START SOURCE MATERIAL

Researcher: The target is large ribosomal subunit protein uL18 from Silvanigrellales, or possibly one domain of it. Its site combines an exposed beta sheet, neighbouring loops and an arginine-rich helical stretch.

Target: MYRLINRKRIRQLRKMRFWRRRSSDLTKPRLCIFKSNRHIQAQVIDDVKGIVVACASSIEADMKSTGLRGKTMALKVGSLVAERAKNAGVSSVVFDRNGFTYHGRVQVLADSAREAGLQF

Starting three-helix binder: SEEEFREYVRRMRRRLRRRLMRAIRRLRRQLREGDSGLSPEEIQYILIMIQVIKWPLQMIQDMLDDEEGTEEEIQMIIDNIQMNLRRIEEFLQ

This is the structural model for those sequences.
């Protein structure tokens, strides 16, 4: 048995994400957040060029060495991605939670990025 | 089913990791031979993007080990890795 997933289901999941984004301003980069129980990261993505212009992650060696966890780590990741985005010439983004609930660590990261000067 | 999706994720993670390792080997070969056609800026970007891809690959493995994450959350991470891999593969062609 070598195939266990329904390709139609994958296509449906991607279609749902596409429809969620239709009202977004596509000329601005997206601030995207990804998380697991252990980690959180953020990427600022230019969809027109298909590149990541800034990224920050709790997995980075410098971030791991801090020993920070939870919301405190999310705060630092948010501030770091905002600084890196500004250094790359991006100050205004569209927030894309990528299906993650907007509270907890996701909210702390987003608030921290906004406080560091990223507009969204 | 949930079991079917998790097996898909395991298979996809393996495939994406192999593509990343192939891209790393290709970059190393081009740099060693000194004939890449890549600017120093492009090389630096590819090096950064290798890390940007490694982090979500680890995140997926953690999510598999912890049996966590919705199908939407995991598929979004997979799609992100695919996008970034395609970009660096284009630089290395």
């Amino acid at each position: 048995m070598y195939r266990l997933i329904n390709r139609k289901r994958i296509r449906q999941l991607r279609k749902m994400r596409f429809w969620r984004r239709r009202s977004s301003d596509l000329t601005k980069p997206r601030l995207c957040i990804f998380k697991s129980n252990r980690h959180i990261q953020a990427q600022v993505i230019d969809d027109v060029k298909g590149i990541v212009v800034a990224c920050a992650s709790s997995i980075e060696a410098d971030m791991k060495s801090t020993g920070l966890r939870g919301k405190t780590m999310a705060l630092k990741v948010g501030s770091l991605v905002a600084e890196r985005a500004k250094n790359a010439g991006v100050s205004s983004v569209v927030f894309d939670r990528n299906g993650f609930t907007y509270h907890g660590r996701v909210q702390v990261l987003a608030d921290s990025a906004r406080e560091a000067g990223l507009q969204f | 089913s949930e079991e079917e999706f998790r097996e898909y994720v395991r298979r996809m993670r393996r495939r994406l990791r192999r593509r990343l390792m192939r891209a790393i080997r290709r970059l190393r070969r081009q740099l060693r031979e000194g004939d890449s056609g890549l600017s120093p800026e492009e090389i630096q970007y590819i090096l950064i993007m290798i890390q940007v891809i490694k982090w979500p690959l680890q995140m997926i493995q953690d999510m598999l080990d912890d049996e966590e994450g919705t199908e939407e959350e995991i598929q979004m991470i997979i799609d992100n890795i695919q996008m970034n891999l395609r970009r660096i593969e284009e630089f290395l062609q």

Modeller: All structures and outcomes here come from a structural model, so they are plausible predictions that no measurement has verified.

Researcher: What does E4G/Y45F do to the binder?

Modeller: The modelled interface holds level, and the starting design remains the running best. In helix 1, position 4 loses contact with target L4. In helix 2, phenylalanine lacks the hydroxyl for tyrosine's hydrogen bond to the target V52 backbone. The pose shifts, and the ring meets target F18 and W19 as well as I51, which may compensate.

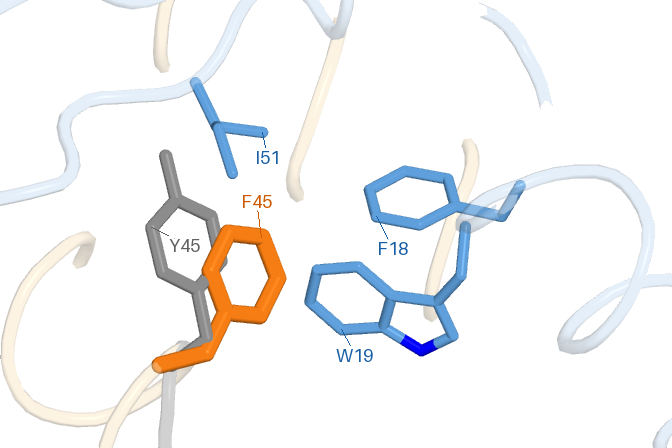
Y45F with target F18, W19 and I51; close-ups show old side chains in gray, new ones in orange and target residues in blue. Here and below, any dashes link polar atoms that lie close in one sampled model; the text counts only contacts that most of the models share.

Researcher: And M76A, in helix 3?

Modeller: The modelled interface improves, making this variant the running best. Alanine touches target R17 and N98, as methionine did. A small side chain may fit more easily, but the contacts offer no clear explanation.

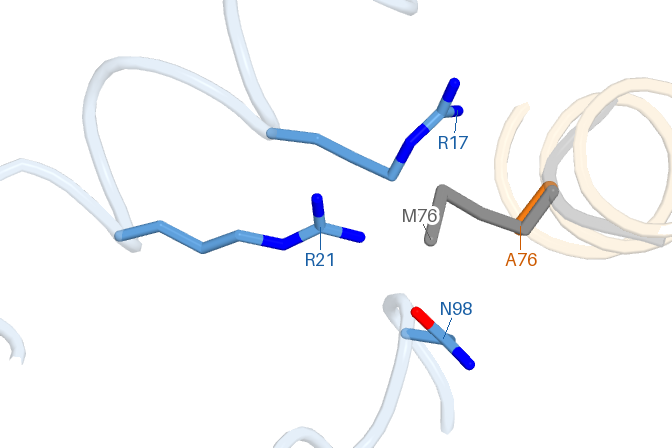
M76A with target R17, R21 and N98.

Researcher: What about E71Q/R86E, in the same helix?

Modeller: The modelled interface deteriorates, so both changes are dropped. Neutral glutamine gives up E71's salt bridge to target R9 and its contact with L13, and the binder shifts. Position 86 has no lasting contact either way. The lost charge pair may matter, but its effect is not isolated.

END SOURCE MATERIAL

Without copying any picture, write out the entries exactly.

- [WRITTEN SOLUTION]
Researcher: The target is large ribosomal subunit protein uL18 from Silvanigrellales, or possibly one domain of it. Its site combines an exposed beta sheet, neighbouring loops and an arginine-rich helical stretch.

Target: MYRLINRKRIRQLRKMRFWRRRSSDLTKPRLCIFKSNRHIQAQVIDDVKGIVVACASSIEADMKSTGLRGKTMALKVGSLVAERAKNAGVSSVVFDRNGFTYHGRVQVLADSAREAGLQF

Starting three-helix binder: SEEEFREYVRRMRRRLRRRLMRAIRRLRRQLREGDSGLSPEEIQYILIMIQVIKWPLQMIQDMLDDEEGTEEEIQMIIDNIQMNLRRIEEFLQ

This is the structural model for those sequences.
């Protein structure tokens, strides 16, 4: 048995994400957040060029060495991605939670990025 | 089913990791031979993007080990890795 997933289901999941984004301003980069129980990261993505212009992650060696966890780590990741985005010439983004609930660590990261000067 | 999706994720993670390792080997070969056609800026970007891809690959493995994450959350991470891999593969062609 070598195939266990329904390709139609994958296509449906991607279609749902596409429809969620239709009202977004596509000329601005997206601030995207990804998380697991252990980690959180953020990427600022230019969809027109298909590149990541800034990224920050709790997995980075410098971030791991801090020993920070939870919301405190999310705060630092948010501030770091905002600084890196500004250094790359991006100050205004569209927030894309990528299906993650907007509270907890996701909210702390987003608030921290906004406080560091990223507009969204 | 949930079991079917998790097996898909395991298979996809393996495939994406192999593509990343192939891209790393290709970059190393081009740099060693000194004939890449890549600017120093492009090389630096590819090096950064290798890390940007490694982090979500680890995140997926953690999510598999912890049996966590919705199908939407995991598929979004997979799609992100695919996008970034395609970009660096284009630089290395």
């Amino acid at each position: 048995m070598y195939r266990l997933i329904n390709r139609k289901r994958i296509r449906q999941l991607r279609k749902m994400r596409f429809w969620r984004r239709r009202s977004s301003d596509l000329t601005k980069p997206r601030l995207c957040i990804f998380k697991s129980n252990r980690h959180i990261q953020a990427q600022v993505i230019d969809d027109v060029k298909g590149i990541v212009v800034a990224c920050a992650s709790s997995i980075e060696a410098d971030m791991k060495s801090t020993g920070l966890r939870g919301k405190t780590m999310a705060l630092k990741v948010g501030s770091l991605v905002a600084e890196r985005a500004k250094n790359a010439g991006v100050s205004s983004v569209v927030f894309d939670r990528n299906g993650f609930t907007y509270h907890g660590r996701v909210q702390v990261l987003a608030d921290s990025a906004r406080e560091a000067g990223l507009q969204f | 089913s949930e079991e079917e999706f998790r097996e898909y994720v395991r298979r996809m993670r393996r495939r994406l990791r192999r593509r990343l390792m192939r891209a790393i080997r290709r970059l190393r070969r081009q740099l060693r031979e000194g004939d890449s056609g890549l600017s120093p800026e492009e090389i630096q970007y590819i090096l950064i993007m290798i890390q940007v891809i490694k982090w979500p690959l680890q995140m997926i493995q953690d999510m598999l080990d912890d049996e966590e994450g919705t199908e939407e959350e995991i598929q979004m991470i997979i799609d992100n890795i695919q996008m970034n891999l395609r970009r660096i593969e284009e630089f290395l062609q």

Modeller: All structures and outcomes here come from a structural model, so they are plausible predictions that no measurement has verified.

Researcher: What does E4G/Y45F do to the binder?

Modeller: The modelled interface holds level, and the starting design remains the running best. In helix 1, position 4 loses contact with target L4. In helix 2, phenylalanine lacks the hydroxyl for tyrosine's hydrogen bond to the target V52 backbone. The pose shifts, and the ring meets target F18 and W19 as well as I51, which may compensate.

Y45F with target F18, W19 and I51; close-ups show old side chains in gray, new ones in orange and target residues in blue. Here and below, any dashes link polar atoms that lie close in one sampled model; the text counts only contacts that most of the models share.

Researcher: And M76A, in helix 3?

Modeller: The modelled interface improves, making this variant the running best. Alanine touches target R17 and N98, as methionine did. A small side chain may fit more easily, but the contacts offer no clear explanation.

M76A with target R17, R21 and N98.

Researcher: What about E71Q/R86E, in the same helix?

Modeller: The modelled interface deteriorates, so both changes are dropped. Neutral glutamine gives up E71's salt bridge to target R9 and its contact with L13, and the binder shifts. Position 86 has no lasting contact either way. The lost charge pair may matter, but its effect is not isolated.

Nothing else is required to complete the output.